**Task details**
Retype exactly the lines below, beginning with the first and ending with the line where "Co-folded model of" appears.

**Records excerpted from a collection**
..........
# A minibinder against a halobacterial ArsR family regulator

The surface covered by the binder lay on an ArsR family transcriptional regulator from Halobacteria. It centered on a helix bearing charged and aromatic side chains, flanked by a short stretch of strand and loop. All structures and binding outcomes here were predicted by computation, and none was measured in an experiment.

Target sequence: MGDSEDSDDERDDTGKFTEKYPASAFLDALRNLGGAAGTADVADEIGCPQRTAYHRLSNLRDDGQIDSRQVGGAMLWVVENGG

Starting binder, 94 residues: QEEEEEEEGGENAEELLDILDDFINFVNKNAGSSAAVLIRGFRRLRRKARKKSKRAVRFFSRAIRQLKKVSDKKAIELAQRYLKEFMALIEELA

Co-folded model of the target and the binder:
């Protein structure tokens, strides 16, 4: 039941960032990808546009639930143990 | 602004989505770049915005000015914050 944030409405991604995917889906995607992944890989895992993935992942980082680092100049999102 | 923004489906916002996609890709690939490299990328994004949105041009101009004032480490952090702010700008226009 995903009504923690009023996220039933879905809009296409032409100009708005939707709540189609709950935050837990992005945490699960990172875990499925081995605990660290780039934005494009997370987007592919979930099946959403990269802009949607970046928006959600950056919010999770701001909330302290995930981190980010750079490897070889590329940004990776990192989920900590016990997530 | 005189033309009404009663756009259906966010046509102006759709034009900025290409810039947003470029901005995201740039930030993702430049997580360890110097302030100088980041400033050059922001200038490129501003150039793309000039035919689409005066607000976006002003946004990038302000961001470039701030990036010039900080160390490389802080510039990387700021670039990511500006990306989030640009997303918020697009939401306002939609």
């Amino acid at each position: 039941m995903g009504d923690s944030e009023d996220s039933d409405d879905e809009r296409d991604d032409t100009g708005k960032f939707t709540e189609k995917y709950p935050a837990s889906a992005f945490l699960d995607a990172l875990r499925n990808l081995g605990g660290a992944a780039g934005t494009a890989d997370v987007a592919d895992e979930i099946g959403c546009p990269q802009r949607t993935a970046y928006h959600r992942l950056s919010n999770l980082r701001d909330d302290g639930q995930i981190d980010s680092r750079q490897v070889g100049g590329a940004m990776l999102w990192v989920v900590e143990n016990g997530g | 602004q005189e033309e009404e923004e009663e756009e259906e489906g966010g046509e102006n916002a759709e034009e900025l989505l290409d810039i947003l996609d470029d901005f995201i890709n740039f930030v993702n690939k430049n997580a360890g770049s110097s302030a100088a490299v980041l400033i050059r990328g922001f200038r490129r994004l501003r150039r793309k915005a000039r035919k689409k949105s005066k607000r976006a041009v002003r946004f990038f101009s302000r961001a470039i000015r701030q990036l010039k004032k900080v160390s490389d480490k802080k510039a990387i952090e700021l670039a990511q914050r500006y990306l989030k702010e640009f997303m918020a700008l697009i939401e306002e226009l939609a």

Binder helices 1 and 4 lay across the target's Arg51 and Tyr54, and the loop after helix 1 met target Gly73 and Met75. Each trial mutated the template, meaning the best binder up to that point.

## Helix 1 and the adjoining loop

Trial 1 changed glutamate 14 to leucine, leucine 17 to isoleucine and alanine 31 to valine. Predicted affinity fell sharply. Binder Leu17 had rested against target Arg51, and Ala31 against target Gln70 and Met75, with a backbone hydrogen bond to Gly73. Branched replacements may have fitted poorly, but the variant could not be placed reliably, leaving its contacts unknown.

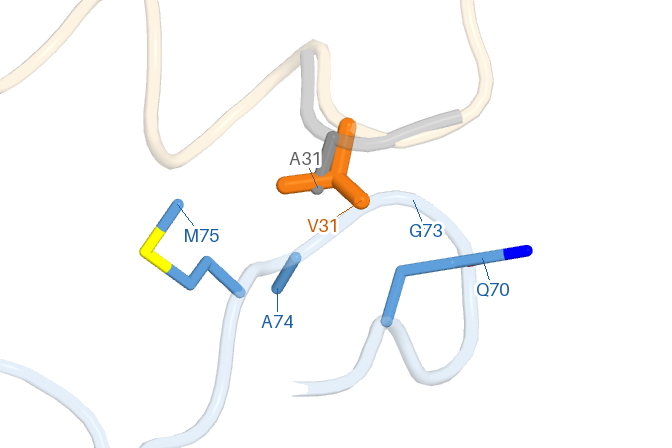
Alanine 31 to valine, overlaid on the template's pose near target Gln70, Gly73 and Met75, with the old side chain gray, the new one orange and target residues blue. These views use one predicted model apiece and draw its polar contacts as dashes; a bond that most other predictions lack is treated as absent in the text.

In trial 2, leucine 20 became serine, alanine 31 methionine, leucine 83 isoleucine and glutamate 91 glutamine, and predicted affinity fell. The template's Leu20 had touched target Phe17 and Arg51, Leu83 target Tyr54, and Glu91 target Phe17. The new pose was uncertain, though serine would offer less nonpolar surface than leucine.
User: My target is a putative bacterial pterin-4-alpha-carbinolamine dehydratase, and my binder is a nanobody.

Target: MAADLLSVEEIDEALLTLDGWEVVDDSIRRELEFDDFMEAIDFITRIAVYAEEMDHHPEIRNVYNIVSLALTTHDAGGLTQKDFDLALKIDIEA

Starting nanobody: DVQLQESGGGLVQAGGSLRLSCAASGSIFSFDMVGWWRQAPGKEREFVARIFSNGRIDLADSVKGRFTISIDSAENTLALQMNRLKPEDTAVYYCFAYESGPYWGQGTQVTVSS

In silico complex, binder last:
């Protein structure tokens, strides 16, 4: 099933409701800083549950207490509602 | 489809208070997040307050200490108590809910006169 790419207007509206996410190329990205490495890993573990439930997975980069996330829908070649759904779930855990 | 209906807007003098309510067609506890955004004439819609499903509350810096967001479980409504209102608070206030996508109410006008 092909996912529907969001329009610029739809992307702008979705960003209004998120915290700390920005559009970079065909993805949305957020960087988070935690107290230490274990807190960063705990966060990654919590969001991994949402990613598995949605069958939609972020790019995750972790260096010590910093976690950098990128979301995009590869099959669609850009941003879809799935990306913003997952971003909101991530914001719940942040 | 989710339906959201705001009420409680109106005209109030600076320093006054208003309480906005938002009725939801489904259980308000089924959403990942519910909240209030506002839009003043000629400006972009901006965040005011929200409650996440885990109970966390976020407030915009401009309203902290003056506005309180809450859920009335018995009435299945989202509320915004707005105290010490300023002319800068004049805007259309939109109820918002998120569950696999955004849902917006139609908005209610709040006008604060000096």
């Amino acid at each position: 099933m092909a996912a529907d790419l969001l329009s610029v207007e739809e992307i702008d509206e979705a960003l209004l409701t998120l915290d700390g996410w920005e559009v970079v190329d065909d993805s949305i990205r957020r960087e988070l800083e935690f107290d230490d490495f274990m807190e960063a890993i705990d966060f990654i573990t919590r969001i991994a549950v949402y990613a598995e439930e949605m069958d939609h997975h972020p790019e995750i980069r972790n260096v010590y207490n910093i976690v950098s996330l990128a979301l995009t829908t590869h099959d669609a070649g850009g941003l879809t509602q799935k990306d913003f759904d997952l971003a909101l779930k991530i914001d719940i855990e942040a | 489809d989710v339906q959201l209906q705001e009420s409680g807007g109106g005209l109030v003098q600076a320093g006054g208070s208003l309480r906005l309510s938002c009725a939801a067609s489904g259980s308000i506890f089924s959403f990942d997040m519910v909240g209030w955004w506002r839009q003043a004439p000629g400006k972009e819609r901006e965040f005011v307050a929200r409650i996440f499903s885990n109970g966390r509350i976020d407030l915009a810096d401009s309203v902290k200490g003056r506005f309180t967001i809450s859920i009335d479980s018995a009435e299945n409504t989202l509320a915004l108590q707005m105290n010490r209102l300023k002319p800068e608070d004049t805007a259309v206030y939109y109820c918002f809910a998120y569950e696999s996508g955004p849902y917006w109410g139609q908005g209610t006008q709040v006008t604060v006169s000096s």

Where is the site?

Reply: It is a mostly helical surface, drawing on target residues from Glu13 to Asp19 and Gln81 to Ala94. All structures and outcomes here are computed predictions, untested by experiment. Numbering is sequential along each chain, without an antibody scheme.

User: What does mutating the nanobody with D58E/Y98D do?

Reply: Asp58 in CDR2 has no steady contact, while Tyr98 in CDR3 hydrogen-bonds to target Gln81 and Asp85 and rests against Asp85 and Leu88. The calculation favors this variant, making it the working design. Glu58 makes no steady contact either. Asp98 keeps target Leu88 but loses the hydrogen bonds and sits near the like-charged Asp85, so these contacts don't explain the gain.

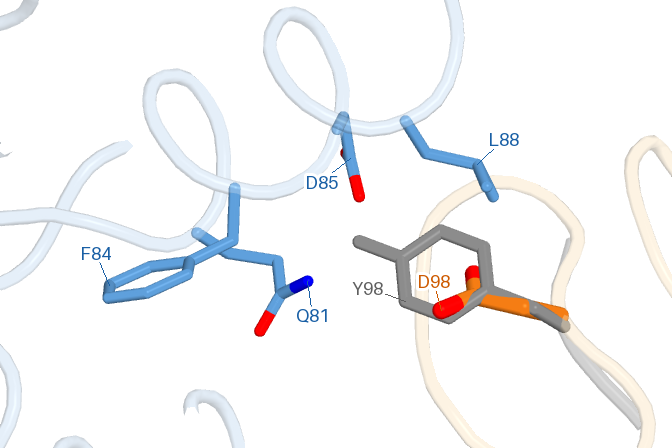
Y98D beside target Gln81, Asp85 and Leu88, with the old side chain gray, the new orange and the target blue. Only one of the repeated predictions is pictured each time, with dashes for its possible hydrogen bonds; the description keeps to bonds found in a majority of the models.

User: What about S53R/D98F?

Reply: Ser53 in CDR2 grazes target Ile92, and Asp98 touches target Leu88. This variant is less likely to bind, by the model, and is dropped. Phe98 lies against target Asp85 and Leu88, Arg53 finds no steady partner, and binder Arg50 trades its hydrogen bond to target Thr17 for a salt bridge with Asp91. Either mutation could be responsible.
..........
**Exercise result**
# A minibinder against a halobacterial ArsR family regulator

The surface covered by the binder lay on an ArsR family transcriptional regulator from Halobacteria. It centered on a helix bearing charged and aromatic side chains, flanked by a short stretch of strand and loop. All structures and binding outcomes here were predicted by computation, and none was measured in an experiment.

Target sequence: MGDSEDSDDERDDTGKFTEKYPASAFLDALRNLGGAAGTADVADEIGCPQRTAYHRLSNLRDDGQIDSRQVGGAMLWVVENGG

Starting binder, 94 residues: QEEEEEEEGGENAEELLDILDDFINFVNKNAGSSAAVLIRGFRRLRRKARKKSKRAVRFFSRAIRQLKKVSDKKAIELAQRYLKEFMALIEELA

Co-folded model of the target and the binder:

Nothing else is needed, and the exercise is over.